Sibelius: “Flickan kom ifrån sin älsklings mote,” Op. 37, No. 5
Jamie Barton, mezzo-soprano
Llŷr Williams, piano
I adore Jamie Barton, a remarkable artist and human being on so many levels, not least of which is that this openly bisexual, proudly plus-sized singer has used her platform so inspiringly to advocate for body positivity and marginalized members of society. The voice with which she proclaims her message is of the most extraordinary quality, and in this monodrama in song (which begins at about 4:25 into the video), you can clearly see her incredible talent as a musical storyteller, as she communicates the full arc of the remarkable woman in Sibelius’ song. Listen for the moment when she goes low—it’s like feeling the resonance from the strings of a great orchestra, coming up through your legs from the floorboards. With her uncommonly broad register, Barton paints memorable and compelling musical narratives, so I encourage you to watch the entire video for her full prize-winning set of songs, recorded here at the 2013 finals of the BBC Cardiff Singer of the World competition.

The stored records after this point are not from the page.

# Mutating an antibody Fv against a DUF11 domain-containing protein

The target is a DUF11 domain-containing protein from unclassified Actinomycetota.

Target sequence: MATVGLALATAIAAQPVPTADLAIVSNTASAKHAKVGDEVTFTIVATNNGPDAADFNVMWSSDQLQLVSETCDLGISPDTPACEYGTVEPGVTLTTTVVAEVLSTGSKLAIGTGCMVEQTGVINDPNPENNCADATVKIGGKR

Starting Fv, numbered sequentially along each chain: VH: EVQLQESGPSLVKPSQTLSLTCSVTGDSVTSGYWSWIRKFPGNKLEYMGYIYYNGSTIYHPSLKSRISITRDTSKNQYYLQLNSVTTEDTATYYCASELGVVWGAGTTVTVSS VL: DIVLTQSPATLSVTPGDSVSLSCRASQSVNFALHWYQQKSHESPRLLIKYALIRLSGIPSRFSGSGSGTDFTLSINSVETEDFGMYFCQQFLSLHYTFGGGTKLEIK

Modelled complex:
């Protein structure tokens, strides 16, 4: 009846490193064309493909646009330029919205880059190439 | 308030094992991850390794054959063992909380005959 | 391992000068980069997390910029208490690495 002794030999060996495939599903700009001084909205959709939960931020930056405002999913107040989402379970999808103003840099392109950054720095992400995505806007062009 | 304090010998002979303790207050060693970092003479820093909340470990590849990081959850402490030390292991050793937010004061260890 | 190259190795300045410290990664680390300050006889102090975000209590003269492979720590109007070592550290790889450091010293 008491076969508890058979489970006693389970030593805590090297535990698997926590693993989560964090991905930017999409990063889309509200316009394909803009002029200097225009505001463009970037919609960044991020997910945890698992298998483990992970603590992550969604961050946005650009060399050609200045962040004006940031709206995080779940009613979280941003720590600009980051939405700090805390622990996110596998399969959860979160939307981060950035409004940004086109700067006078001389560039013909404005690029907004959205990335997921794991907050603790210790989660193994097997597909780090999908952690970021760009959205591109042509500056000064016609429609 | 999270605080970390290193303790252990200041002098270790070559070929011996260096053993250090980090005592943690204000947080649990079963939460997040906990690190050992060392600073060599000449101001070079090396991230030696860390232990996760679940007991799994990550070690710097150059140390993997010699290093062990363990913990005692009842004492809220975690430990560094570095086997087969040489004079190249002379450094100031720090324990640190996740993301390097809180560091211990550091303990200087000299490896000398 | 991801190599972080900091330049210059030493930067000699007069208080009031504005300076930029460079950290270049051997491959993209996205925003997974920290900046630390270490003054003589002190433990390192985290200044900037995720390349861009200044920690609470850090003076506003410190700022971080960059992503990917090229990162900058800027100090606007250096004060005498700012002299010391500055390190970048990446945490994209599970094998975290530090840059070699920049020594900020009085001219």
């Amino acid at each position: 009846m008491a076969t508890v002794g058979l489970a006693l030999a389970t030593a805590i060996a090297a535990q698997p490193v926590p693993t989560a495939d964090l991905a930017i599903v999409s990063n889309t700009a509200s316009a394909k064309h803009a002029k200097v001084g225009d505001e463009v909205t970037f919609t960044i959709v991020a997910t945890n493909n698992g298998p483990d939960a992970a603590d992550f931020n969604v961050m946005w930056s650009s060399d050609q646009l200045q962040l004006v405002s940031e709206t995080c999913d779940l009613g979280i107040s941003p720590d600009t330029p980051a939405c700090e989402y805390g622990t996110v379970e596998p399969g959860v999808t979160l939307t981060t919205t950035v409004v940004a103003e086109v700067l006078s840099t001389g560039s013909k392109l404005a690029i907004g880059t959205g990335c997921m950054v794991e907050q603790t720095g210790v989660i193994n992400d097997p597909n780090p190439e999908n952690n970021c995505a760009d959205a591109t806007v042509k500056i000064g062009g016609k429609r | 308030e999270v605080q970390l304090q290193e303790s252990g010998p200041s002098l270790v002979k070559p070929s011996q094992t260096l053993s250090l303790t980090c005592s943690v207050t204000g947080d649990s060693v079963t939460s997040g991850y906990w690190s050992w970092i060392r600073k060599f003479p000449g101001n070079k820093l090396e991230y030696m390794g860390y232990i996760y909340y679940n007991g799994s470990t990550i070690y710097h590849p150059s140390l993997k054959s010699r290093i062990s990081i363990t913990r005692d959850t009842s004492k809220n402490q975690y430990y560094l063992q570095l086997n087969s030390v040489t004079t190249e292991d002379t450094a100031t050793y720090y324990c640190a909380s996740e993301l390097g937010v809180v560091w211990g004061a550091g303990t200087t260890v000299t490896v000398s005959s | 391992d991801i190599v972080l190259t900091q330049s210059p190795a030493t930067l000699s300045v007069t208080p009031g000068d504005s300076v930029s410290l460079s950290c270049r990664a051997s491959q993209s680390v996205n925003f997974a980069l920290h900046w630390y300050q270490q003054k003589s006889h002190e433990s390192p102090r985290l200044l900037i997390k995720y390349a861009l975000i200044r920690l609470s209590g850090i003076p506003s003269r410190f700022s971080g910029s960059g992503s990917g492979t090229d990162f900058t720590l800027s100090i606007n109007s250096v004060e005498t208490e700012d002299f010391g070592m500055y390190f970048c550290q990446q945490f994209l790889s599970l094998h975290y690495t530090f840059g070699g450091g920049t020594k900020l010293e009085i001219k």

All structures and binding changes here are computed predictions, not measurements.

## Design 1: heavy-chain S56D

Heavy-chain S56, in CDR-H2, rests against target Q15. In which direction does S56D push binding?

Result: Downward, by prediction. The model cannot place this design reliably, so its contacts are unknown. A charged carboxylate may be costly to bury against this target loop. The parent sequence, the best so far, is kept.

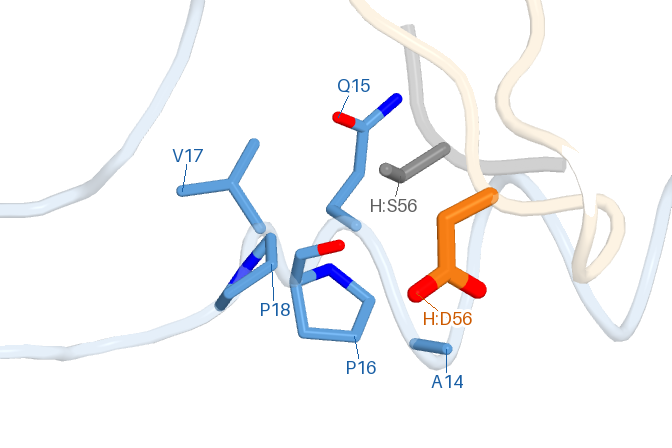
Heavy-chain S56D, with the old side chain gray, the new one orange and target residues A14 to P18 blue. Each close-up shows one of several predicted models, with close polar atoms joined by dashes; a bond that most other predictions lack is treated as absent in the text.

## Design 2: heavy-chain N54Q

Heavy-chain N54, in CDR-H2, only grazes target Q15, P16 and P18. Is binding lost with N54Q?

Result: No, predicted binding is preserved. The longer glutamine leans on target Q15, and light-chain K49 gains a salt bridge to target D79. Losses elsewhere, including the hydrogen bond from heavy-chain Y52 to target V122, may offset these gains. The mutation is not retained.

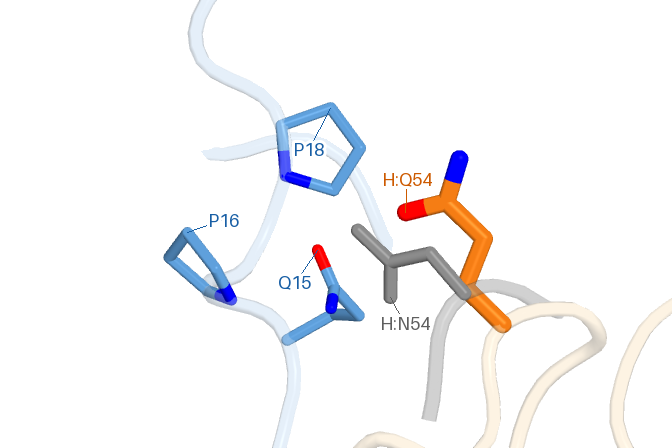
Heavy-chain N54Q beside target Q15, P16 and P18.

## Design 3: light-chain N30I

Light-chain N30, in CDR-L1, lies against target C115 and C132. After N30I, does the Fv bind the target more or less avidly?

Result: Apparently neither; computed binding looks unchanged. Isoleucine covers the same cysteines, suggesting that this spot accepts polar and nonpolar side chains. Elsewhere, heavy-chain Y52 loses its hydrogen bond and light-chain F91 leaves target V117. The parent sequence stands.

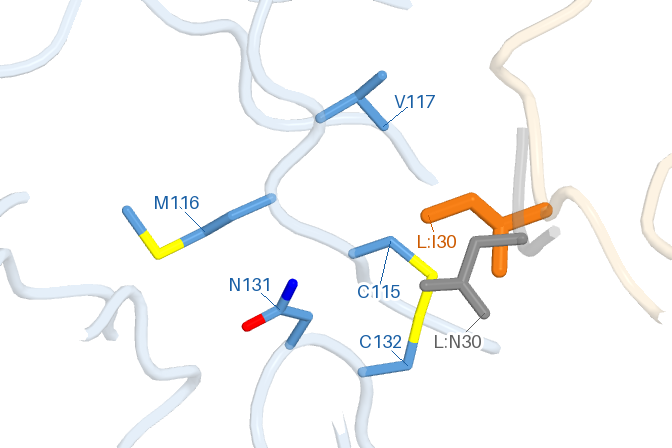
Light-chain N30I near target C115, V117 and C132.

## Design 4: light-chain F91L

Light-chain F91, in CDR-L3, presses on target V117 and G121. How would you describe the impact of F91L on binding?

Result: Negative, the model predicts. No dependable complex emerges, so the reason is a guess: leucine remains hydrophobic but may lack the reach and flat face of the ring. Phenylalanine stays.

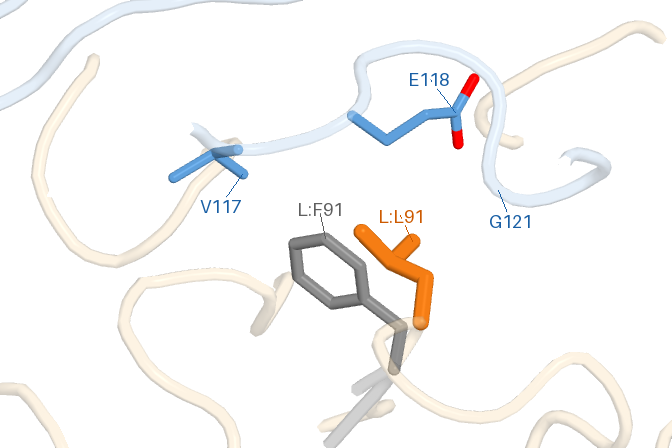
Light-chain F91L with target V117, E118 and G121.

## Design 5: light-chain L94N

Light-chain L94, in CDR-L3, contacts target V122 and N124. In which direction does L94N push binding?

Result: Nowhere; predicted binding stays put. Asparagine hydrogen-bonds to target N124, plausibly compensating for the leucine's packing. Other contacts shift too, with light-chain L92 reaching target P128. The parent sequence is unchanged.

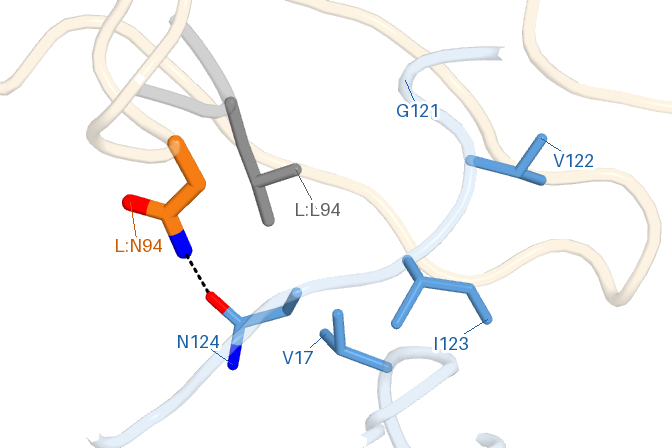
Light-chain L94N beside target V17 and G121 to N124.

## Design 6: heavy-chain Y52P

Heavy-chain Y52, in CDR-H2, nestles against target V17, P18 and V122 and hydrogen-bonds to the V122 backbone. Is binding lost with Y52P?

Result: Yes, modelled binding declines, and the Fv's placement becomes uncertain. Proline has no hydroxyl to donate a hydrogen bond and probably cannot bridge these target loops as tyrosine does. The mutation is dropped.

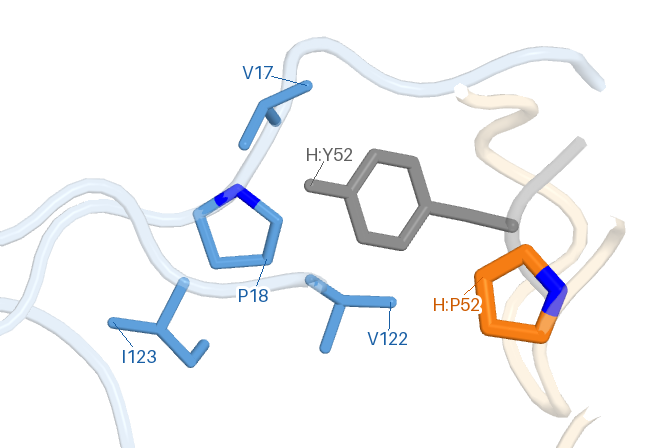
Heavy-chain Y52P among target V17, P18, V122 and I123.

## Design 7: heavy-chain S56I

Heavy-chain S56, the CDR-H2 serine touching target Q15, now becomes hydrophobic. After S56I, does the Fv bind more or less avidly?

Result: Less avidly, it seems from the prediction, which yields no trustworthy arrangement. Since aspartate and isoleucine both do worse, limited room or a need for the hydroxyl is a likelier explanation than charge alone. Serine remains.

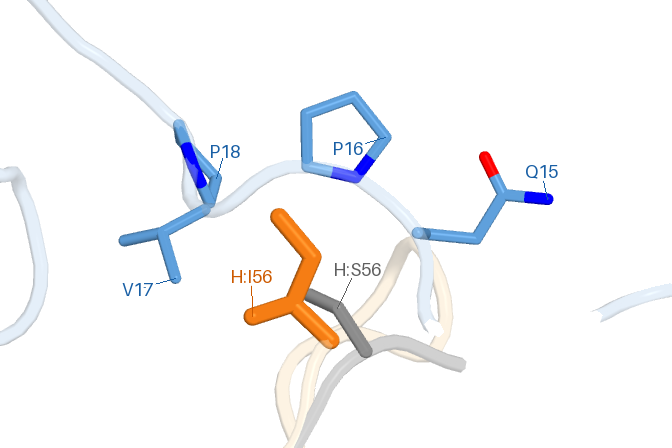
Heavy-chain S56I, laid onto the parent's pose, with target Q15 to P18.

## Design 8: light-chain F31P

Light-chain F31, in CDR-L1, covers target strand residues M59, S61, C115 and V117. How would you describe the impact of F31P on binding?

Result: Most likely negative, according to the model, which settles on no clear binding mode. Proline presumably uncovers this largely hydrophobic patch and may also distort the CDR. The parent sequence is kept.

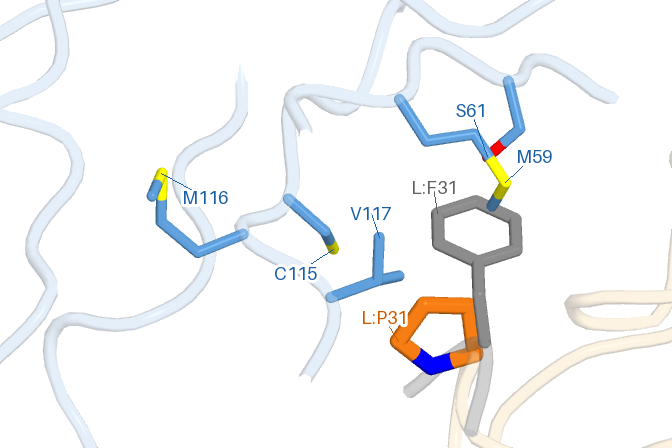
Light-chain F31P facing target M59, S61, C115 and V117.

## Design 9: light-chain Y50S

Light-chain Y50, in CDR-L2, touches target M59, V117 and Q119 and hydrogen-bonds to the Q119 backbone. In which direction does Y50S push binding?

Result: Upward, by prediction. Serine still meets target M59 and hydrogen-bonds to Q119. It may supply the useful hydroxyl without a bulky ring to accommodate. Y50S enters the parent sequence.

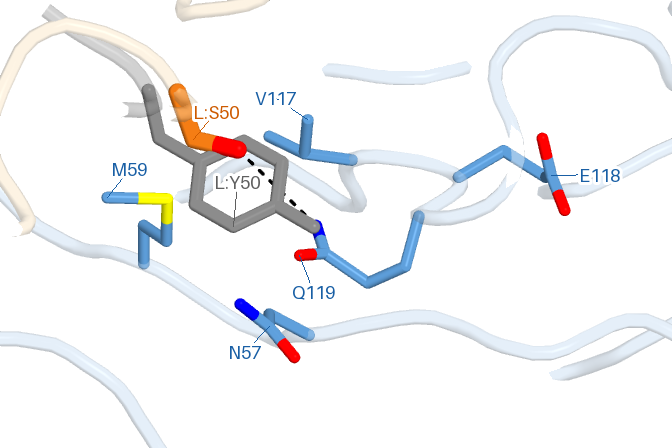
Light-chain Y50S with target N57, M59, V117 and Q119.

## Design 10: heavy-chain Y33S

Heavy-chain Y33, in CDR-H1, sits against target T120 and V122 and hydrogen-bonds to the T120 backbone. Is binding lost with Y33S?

Bartók: Romanian Folk Dances
Tessa Lark, violin
Yannick Rafalimanana, piano
This is a student video, made while violinist Tessa Lark was still finishing up her studies at the New England Conservatory. It’s several years old now, but you can already see what makes this young violinist so special—a very rare combination of complete technical assurance, burnished sound, and unfailing rhythmic and musical impulse. As with so many of the performances we now see online, this was made before an empty hall, as a service provided to students. One can only imagine the response, had an audience been present!
It’s worth mentioning that Lark, a native Kentuckian, is equally at home in the standard violin literature as she is with bluegrass improvisation. The concept of folk music runs deep in her blood—a quality so vital to Bartók’s music—making this particular performance so hypnotic.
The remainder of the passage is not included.